With offering music online, much of the logistical and development costs are eliminated, so it is possible to sell your music for far less than you would need to if distributing physical copies. Cheaper costs per song/album means listeners feel less pressured to pay for your music, whether that means downloading a track to their devices or paying a subscription fee on a streaming service.
Having looked at the main benefits of releasing music digitally, is there anything to be gained from releasing music in physical formats? Does it make sense contemplating to release new music in a physical format in 2021? Before dismissing the idea totally, let’s look at what’s happening in that segment.

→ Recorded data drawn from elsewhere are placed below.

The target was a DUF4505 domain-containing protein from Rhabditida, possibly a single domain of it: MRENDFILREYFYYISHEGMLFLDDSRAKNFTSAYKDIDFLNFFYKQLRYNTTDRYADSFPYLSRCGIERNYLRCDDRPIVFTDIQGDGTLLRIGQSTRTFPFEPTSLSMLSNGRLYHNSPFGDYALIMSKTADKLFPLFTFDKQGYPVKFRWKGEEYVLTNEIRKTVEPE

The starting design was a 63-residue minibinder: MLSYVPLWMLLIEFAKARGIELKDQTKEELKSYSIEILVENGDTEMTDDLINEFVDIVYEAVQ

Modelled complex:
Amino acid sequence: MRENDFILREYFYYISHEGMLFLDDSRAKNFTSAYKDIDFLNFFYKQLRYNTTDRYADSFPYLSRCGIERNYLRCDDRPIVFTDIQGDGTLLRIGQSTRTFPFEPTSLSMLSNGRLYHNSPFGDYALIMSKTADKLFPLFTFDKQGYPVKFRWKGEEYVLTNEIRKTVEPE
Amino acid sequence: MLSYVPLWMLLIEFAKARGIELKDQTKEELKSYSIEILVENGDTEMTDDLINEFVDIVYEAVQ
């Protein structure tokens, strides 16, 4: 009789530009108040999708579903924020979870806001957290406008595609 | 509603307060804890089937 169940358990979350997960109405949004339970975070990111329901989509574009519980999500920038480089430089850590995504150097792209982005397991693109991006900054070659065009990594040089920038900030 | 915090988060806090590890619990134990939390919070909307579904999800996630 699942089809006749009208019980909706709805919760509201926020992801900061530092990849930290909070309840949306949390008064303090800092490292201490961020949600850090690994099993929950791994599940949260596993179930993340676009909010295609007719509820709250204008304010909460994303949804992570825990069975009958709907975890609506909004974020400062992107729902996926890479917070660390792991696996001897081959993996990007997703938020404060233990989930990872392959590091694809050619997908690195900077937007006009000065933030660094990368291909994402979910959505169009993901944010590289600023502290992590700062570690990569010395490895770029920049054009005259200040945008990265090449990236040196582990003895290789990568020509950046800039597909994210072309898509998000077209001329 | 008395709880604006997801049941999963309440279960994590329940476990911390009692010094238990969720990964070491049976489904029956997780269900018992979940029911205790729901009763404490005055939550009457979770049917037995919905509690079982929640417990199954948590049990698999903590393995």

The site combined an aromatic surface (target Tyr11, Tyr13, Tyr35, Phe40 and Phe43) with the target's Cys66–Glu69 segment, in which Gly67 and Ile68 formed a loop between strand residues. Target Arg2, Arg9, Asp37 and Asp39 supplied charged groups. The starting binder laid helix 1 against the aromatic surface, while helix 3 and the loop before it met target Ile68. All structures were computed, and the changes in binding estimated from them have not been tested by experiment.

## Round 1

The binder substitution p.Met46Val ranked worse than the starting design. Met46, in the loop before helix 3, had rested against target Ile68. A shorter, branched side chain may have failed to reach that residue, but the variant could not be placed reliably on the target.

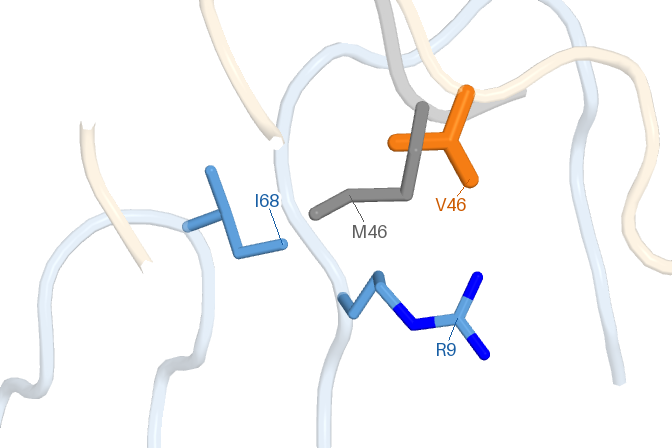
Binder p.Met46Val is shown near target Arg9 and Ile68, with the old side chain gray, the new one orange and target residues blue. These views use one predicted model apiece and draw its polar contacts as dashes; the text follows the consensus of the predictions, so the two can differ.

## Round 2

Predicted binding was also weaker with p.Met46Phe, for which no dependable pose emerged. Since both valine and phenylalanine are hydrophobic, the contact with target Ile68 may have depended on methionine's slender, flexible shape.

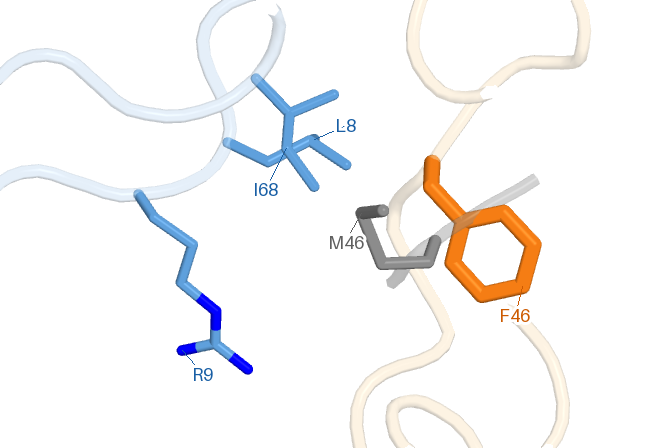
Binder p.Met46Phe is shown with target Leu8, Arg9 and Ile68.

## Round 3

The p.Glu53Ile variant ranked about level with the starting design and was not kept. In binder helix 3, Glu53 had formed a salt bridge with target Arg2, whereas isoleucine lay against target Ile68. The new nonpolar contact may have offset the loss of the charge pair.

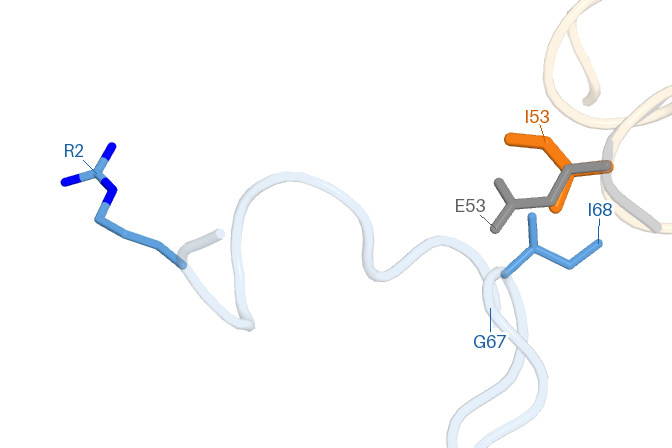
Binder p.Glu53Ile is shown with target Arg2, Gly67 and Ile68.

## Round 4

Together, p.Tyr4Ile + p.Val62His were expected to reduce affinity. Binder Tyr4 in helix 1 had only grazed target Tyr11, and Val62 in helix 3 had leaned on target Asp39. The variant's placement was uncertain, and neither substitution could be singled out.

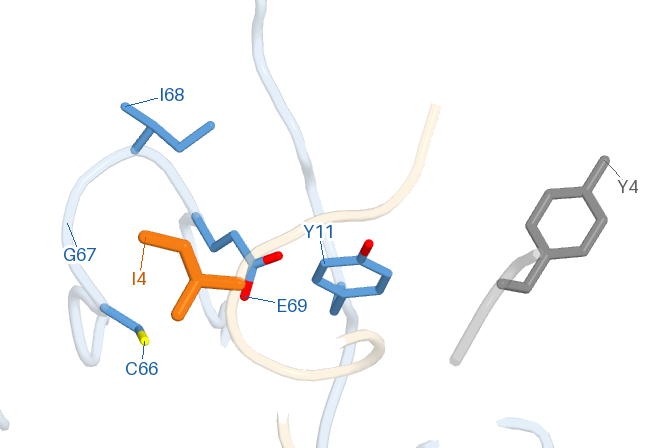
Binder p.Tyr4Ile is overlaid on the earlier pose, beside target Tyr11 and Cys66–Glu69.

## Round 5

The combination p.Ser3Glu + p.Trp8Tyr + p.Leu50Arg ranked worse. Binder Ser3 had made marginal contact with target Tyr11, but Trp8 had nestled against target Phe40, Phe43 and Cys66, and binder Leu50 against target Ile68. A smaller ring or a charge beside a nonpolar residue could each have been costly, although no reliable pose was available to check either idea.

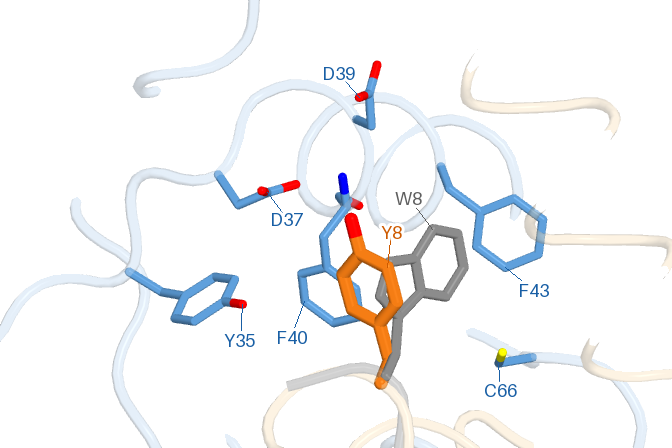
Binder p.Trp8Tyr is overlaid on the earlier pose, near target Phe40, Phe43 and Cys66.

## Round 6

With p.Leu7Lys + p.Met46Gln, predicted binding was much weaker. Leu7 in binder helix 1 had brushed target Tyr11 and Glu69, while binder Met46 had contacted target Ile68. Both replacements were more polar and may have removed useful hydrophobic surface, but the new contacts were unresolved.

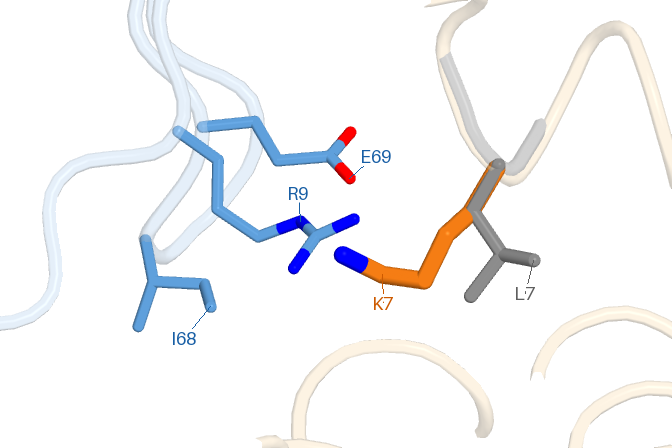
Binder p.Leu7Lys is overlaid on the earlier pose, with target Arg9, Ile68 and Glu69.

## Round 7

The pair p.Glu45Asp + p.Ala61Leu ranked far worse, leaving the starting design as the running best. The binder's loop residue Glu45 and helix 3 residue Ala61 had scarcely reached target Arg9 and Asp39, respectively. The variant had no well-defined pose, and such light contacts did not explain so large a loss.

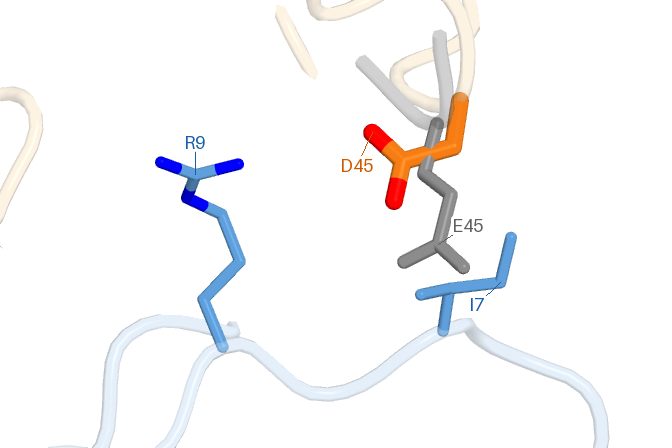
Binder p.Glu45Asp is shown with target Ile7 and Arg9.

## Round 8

Despite declining sales every year, CDs are still being sold. In 2020, for example, CDs brought in $483 million in recorded music revenues, according to figures released by the Recording Industry Association of America (RIAA). However, this amount signified a 23% drop in sales when compared to the previous year.
Renewed interest in vinyl records over the past decade or so has seen the once obsolete format make a roaring comeback. In fact, the RIAA music industry report for 2020 showed that revenue from vinyl sales surpassed those of CDs for the first time in 34 years. The format jumped by almost 30% to record revenues of $626 million. Despite its fairytale streak, however, vinyl sales only accounted for about 5% of total recorded music revenues for the year.

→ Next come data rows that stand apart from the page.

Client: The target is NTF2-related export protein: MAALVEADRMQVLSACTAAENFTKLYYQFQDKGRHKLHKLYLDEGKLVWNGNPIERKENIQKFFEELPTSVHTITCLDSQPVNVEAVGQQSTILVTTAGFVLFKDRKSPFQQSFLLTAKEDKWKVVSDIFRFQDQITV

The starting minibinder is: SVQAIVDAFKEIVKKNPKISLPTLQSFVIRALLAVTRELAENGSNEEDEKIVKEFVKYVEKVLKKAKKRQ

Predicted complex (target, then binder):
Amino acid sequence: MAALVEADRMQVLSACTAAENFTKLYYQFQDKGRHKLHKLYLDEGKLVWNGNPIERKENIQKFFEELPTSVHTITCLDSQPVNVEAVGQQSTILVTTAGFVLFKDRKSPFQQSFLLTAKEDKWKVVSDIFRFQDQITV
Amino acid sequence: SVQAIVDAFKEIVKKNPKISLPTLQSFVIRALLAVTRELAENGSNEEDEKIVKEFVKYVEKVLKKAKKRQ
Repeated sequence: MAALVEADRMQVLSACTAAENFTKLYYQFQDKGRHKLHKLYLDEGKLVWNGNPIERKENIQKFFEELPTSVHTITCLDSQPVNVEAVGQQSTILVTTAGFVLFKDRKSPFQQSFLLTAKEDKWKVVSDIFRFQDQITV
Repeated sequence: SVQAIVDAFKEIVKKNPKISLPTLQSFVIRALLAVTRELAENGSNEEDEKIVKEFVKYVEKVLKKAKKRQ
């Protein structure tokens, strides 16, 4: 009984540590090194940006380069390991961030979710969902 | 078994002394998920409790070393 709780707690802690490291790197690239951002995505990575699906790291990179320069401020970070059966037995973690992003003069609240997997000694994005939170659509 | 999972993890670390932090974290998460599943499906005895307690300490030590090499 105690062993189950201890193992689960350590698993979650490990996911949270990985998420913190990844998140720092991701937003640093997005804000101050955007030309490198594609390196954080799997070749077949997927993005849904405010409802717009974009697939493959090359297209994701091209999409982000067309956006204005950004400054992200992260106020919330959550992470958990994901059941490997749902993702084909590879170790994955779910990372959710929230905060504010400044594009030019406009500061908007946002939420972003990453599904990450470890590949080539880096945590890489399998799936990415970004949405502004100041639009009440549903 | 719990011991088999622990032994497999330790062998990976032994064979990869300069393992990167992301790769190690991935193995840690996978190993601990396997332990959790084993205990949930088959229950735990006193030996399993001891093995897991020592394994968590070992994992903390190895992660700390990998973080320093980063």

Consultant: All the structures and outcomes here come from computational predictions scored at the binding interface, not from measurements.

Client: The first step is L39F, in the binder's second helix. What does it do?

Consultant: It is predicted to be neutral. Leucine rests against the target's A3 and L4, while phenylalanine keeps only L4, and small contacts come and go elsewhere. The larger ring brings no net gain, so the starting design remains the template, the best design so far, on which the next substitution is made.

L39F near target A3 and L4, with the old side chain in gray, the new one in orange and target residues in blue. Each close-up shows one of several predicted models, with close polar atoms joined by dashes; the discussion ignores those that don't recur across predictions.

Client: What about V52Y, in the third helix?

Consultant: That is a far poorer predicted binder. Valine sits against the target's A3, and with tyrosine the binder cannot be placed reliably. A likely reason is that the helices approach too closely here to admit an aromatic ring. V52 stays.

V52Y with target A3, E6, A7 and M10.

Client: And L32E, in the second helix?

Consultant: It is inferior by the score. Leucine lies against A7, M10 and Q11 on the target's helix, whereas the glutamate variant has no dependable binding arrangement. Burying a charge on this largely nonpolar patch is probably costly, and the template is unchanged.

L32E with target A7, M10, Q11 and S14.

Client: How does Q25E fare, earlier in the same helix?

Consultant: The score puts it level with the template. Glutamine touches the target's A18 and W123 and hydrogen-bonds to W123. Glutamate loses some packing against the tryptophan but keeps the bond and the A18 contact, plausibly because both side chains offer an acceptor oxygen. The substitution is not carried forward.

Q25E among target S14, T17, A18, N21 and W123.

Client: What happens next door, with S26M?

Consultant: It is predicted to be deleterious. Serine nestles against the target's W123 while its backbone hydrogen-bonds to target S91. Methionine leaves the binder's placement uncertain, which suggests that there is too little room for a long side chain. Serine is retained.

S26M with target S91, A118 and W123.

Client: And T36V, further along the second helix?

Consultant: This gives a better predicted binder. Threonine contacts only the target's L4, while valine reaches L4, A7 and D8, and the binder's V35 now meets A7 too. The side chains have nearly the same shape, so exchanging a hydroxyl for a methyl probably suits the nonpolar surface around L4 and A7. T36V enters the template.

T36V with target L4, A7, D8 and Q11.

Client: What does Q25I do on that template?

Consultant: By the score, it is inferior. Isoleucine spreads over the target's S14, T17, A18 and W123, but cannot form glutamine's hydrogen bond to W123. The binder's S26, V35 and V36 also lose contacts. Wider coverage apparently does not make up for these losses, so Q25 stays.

Even the cassette has seen some interest from music collectors in recent times. Last year, the format saw a doubling of units sold compared to 2019. This was partly due to A-listers such as Lady Gaga, 5SOS, and Dua Lipa releasing albums on cassettes. Music analysts are tentative about likening a cassette comeback to the vinyl revolution
Vinyl and cassette sales might be on the ascendancy, but that does not mean physical is making a comeback on a whole. Streaming still increased in 2020, accounting for 83% of recorded music revenues. At the same time, physical music sales went down by 0.5%, continuing a trend that began in the early 2000s.

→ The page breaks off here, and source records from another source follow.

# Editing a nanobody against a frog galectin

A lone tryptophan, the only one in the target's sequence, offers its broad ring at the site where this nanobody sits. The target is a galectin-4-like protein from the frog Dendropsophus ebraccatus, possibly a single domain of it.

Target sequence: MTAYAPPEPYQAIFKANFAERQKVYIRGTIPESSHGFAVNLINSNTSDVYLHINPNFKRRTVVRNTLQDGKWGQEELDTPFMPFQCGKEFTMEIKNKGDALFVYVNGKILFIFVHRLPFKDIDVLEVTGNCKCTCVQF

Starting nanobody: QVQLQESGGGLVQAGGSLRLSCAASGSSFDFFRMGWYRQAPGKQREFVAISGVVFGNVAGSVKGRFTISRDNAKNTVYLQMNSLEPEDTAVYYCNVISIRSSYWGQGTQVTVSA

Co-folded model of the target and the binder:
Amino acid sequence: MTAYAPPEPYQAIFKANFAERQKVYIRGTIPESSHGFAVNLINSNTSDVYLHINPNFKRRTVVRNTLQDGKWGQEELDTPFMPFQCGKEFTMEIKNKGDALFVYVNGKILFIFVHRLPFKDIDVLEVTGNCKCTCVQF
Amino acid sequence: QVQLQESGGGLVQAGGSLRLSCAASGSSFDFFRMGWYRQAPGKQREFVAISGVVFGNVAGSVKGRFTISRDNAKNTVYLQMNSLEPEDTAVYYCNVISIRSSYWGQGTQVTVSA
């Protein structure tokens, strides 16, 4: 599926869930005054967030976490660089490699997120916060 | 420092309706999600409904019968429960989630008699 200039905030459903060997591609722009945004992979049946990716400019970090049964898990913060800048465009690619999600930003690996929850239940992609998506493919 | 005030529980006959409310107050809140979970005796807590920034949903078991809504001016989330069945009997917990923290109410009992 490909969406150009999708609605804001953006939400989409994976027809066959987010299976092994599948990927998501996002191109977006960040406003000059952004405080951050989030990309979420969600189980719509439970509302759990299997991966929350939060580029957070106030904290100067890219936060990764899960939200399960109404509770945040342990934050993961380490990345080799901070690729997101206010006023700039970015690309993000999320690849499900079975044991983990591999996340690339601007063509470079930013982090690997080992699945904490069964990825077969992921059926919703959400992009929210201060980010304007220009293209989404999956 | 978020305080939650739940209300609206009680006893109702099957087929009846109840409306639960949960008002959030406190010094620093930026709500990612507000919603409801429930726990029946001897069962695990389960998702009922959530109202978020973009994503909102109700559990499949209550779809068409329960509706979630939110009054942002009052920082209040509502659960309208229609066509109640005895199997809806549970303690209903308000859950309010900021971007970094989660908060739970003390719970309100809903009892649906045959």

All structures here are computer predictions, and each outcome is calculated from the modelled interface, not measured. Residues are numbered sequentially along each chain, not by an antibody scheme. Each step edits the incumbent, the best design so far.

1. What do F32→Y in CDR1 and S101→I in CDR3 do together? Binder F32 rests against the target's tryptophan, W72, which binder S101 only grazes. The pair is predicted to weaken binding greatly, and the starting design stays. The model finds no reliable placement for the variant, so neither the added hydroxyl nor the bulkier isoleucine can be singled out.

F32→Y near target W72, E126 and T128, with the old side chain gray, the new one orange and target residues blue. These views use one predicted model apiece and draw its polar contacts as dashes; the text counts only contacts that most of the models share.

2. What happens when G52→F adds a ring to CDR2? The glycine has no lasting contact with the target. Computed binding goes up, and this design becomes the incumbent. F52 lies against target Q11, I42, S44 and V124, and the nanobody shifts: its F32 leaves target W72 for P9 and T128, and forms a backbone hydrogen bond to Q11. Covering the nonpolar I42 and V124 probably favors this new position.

Furthermore, research shows that vinyl and cassette purchases are mainly being made by GenZ-ers between the ages 18 – 24, looking for alternatives to digital music, as well as to look cool (posting pics of their cassettes on Instagram, for instance). Older folks over 50 are also getting in on the act due to the appeal of owning music, which they are used to, along with the nostalgia feeling that comes with the music formats that defined their youth. In other words, these physical formats are generally ignored by most people in the middle.
If your music is geared towards freshmen and recent college graduates, or people heading towards retirement, you may consider releasing a physical CD, vinyl or cassette. But it’s more than just having the audience, it’s also developing the requisite relationship.
What does that mean? Looking at the musical landscape, people are consuming and discovering music mostly as a result or side effect of other online experiences. For example, many songs blew up on streaming platforms in recent times after being featured in viral Tik Toks, challenges, games, and other activities.
In a similar manner, getting good feedback to releasing physical music requires developing an experiential atmosphere around your music. If you go on a tour, for example, you could look into having CDs, vinyl records, or cassettes on hand for fans to buy as commemorative pieces or souvenirs. But such campaigns should probably accompany the digital release of your music. Done right, they could help to increase your online streams and downloads. These all require initial investment of funds you may or may not have, so you really have to weigh the pros and cons to determine if releasing physical music is worth it.
So, back to the question: should you release physical music? Well, it depends on your fan base, the type of career you have, and your long term music goals.